▶ **Directions for this task**
The expected answer holds every line from the first line of the data below through the line containing "The predicted pose", exactly as written, and no other line.
Segment Start: Task data
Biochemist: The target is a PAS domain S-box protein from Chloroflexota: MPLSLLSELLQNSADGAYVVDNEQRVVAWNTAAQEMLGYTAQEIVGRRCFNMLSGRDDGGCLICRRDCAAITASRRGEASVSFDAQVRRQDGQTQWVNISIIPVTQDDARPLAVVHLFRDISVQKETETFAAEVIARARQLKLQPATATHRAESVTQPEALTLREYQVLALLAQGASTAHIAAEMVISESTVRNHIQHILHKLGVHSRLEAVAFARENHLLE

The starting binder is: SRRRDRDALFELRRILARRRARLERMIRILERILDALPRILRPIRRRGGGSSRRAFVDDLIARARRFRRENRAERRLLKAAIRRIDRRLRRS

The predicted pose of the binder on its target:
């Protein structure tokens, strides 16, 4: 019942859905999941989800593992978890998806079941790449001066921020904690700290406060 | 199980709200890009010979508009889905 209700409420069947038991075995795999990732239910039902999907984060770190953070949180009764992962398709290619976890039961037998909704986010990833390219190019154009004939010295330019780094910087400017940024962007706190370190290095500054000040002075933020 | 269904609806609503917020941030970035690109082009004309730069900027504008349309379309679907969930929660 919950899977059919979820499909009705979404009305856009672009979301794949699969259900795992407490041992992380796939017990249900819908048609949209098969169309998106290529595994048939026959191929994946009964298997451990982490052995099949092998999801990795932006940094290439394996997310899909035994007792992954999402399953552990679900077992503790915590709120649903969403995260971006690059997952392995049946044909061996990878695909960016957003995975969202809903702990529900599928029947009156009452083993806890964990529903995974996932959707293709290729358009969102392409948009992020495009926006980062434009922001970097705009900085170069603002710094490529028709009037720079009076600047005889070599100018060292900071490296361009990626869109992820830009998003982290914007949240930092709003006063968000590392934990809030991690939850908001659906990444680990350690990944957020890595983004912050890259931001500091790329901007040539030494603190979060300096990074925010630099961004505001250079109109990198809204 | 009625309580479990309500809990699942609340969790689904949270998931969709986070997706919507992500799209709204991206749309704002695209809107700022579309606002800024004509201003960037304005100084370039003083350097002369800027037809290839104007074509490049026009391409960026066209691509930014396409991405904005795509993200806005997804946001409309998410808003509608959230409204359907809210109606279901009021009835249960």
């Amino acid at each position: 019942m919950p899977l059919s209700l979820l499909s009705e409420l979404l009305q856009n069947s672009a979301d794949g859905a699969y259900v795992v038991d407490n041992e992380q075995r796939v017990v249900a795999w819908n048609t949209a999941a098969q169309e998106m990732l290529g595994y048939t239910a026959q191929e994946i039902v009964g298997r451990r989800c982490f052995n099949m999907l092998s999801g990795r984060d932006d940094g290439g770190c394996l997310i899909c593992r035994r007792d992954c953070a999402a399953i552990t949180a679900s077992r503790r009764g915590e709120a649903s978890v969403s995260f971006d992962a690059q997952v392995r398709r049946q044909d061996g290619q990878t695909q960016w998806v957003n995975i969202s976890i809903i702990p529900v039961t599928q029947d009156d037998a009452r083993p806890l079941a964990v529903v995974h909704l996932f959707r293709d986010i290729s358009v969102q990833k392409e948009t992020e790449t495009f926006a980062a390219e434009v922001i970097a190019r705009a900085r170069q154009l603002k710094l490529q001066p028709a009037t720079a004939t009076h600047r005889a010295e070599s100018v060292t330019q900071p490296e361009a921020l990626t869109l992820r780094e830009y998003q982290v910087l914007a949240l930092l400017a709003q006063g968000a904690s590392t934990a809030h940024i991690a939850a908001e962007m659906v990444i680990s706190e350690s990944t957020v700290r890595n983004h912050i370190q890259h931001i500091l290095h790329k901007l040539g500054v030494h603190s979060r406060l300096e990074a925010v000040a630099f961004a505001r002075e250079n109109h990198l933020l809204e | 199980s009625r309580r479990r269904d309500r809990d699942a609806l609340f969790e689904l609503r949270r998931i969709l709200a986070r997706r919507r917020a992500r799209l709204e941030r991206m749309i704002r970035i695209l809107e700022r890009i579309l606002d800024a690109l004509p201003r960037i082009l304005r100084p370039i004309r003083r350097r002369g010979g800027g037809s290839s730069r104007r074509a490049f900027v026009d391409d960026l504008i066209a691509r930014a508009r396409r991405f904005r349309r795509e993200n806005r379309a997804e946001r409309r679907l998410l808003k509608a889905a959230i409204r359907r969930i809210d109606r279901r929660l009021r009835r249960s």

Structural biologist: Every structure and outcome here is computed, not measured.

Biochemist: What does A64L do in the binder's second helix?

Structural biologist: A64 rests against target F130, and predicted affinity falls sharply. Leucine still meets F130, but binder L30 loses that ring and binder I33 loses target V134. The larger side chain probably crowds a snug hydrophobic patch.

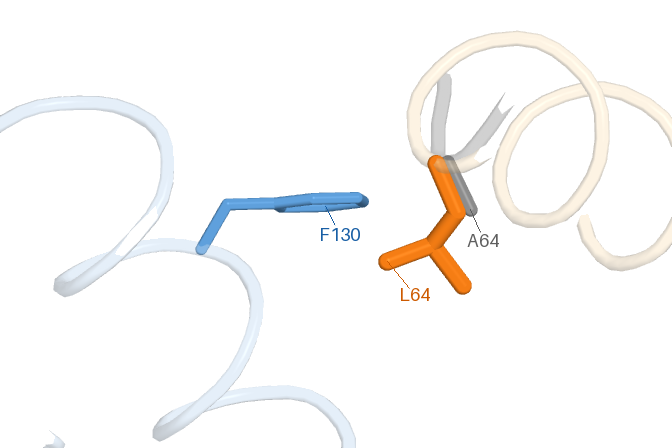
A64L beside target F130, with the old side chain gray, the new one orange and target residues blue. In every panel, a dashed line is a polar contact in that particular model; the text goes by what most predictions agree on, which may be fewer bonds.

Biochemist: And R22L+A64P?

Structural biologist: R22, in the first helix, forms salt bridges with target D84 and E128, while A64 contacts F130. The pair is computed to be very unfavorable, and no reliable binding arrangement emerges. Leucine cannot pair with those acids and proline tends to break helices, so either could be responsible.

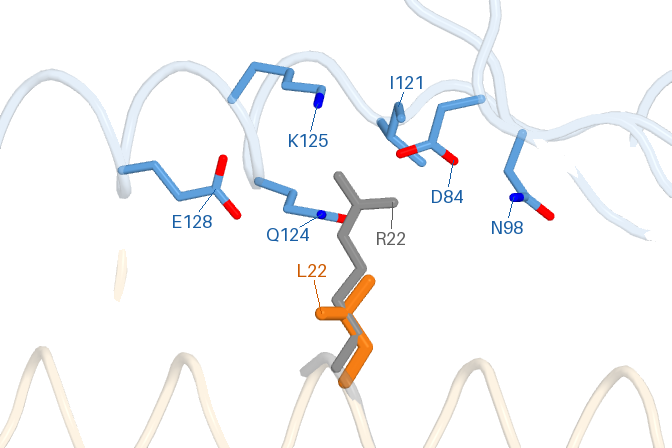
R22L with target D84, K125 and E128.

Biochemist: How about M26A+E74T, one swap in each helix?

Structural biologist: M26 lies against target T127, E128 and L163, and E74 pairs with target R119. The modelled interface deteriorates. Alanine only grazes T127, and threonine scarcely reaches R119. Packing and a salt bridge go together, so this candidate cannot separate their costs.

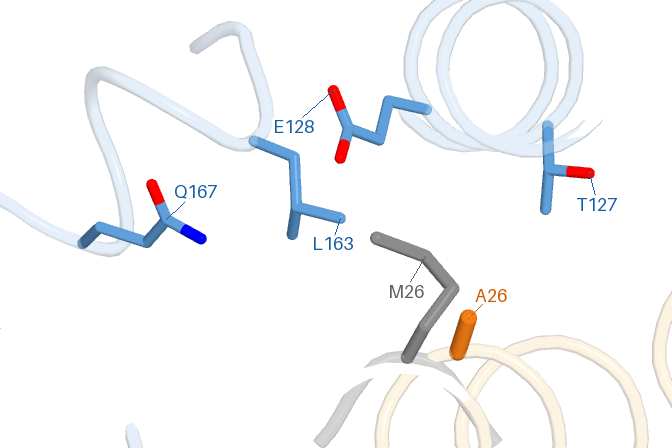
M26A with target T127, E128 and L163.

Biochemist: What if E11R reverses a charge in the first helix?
Segment End: Task data
▶ **Response to the exercise**
Biochemist: The target is a PAS domain S-box protein from Chloroflexota: MPLSLLSELLQNSADGAYVVDNEQRVVAWNTAAQEMLGYTAQEIVGRRCFNMLSGRDDGGCLICRRDCAAITASRRGEASVSFDAQVRRQDGQTQWVNISIIPVTQDDARPLAVVHLFRDISVQKETETFAAEVIARARQLKLQPATATHRAESVTQPEALTLREYQVLALLAQGASTAHIAAEMVISESTVRNHIQHILHKLGVHSRLEAVAFARENHLLE

The starting binder is: SRRRDRDALFELRRILARRRARLERMIRILERILDALPRILRPIRRRGGGSSRRAFVDDLIARARRFRRENRAERRLLKAAIRRIDRRLRRS

The predicted pose of the binder on its target:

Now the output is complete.